美国留学大学申请:2011年优秀论文
Common Application: Indicate a person who has had a significant influence on you, and describe that influence.
Within the prison of room 216B, I curled up under a flimsy hospital blanket, flanked by my teary eyed mother and an ever-present nurse. Clenched teeth prevented puddles in my eyes from moistening parched cheeks. How could a body that I’d taken such good care of turn against me so suddenly?
“A classic presentation of insulin dependent diabetes.” My soul flung itself against the bars of the bed, attempting to escape the doctor’s words. Blood boiled through sugar soaked veins as I envisioned a life dominated by injections, schedules, and restrictions. What right did she have to assign a biological label to something that encompassed so much more than a malfunctioning organ? I resisted the urge to rip out my IV and throw it at her. Instead, I threw myself into the daily struggle of maintaining a quasi-normal metabolic state. Despite my efforts, it became increasingly clear that the human brain was never meant to play pancreas. I became convinced that it was no longer a question of “if” I would succumb such diabetic complications as blindness, kidney failure, and limb amputations, but “when.”
Enter Delaine. She had gotten my number through a friend of my mother’s, and suggested that I consider an insulin pump, a device that delivers insulin 24 hours a day through a tiny infusion line. I returned her call intending to disregard the advice. I didn’t want a constant reminder of my disease clipped to my waistband; I wanted people to leave me alone to contemplate my miserable future.

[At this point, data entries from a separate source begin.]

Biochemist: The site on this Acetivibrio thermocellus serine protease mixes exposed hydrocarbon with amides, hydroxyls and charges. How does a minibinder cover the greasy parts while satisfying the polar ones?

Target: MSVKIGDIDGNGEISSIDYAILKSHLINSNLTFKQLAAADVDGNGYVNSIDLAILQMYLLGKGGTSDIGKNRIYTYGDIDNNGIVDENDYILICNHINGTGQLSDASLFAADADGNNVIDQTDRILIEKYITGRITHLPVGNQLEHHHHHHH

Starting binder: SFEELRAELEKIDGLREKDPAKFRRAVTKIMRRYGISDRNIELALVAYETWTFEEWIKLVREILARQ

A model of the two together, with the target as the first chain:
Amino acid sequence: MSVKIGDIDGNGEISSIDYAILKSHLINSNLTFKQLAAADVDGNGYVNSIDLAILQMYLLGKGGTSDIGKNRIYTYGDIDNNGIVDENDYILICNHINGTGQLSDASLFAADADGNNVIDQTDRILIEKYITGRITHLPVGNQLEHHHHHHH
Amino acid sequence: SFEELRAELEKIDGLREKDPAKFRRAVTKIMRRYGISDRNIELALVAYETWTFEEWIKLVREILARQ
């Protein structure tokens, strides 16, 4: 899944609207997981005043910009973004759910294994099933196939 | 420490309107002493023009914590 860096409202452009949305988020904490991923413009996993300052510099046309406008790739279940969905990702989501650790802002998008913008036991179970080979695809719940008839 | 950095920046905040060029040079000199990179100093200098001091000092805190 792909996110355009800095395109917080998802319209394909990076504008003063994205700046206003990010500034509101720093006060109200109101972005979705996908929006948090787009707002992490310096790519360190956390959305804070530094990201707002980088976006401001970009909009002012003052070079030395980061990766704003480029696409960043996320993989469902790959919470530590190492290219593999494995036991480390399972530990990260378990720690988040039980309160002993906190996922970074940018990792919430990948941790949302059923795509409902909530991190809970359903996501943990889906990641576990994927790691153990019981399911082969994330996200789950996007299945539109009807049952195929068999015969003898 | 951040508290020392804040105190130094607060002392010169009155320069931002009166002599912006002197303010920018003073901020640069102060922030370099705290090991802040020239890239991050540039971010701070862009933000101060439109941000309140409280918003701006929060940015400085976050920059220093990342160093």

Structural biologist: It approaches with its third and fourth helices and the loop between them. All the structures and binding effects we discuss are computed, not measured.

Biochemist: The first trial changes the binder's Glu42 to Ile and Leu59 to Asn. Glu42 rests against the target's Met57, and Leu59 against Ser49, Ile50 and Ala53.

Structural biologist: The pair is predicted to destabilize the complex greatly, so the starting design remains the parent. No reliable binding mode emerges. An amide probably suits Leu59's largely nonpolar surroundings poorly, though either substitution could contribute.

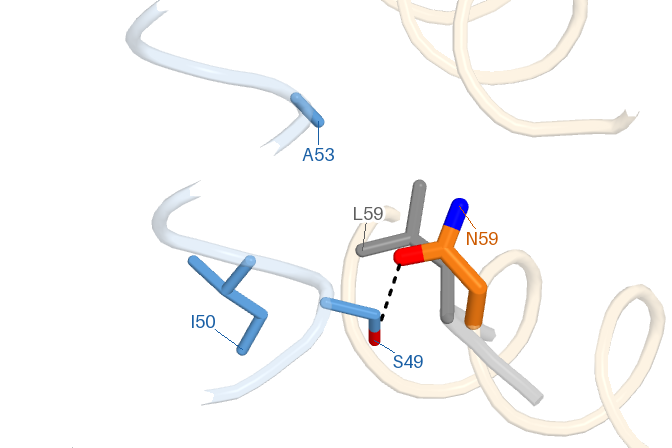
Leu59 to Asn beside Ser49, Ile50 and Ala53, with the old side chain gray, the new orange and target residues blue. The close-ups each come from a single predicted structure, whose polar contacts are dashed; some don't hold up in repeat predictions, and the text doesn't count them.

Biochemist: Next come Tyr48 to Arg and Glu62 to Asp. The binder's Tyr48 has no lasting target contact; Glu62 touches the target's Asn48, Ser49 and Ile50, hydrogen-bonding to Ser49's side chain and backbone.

Fortunately, Delaine ignored my wishes. A diabetic for 16 years and a pump user herself, she had nothing but praise for the little machine. No more schedules, shots, or “diabetic diet.” Best of all, the improved control meant a reduced risk for complications. It wasn’t a cure, but I was convinced. Delaine was living proof that my diagnosis wasn’t a death sentence, and for the first time in months I felt hopeful. A week after I began pumping, we met in person over ice cream sundaes.
“How many carbohydrates are in this creation?” she asked, gesturing grandly toward her dish. I paused, wanting desperately to thank her for everying she’s done for me, to explain that the matted fur of my old teddy bear had finally recovered from the endless nights I ‘d spent sobbing into his stomach.
I wanted her to know that she had transformed my perception of diabetes so much that I would no longer give it up. I've watched her use her illness to connect with people and offer them encouragement, and I want to help others the same way. Last week. I overheard a woman mention her newly diagnosed husband. I've never been an extrovert: words don't have a particular flair when escaping from my mouth into the ears of strangers. Yet there I stood, offering support and advice to a person in need. She's taught me to enjoy every moment because there are no guarantees; I refuse to have any regrets if this illness becomes stronger than I am. She is a master weaver, creating a blanket of kindness that will warm me forever.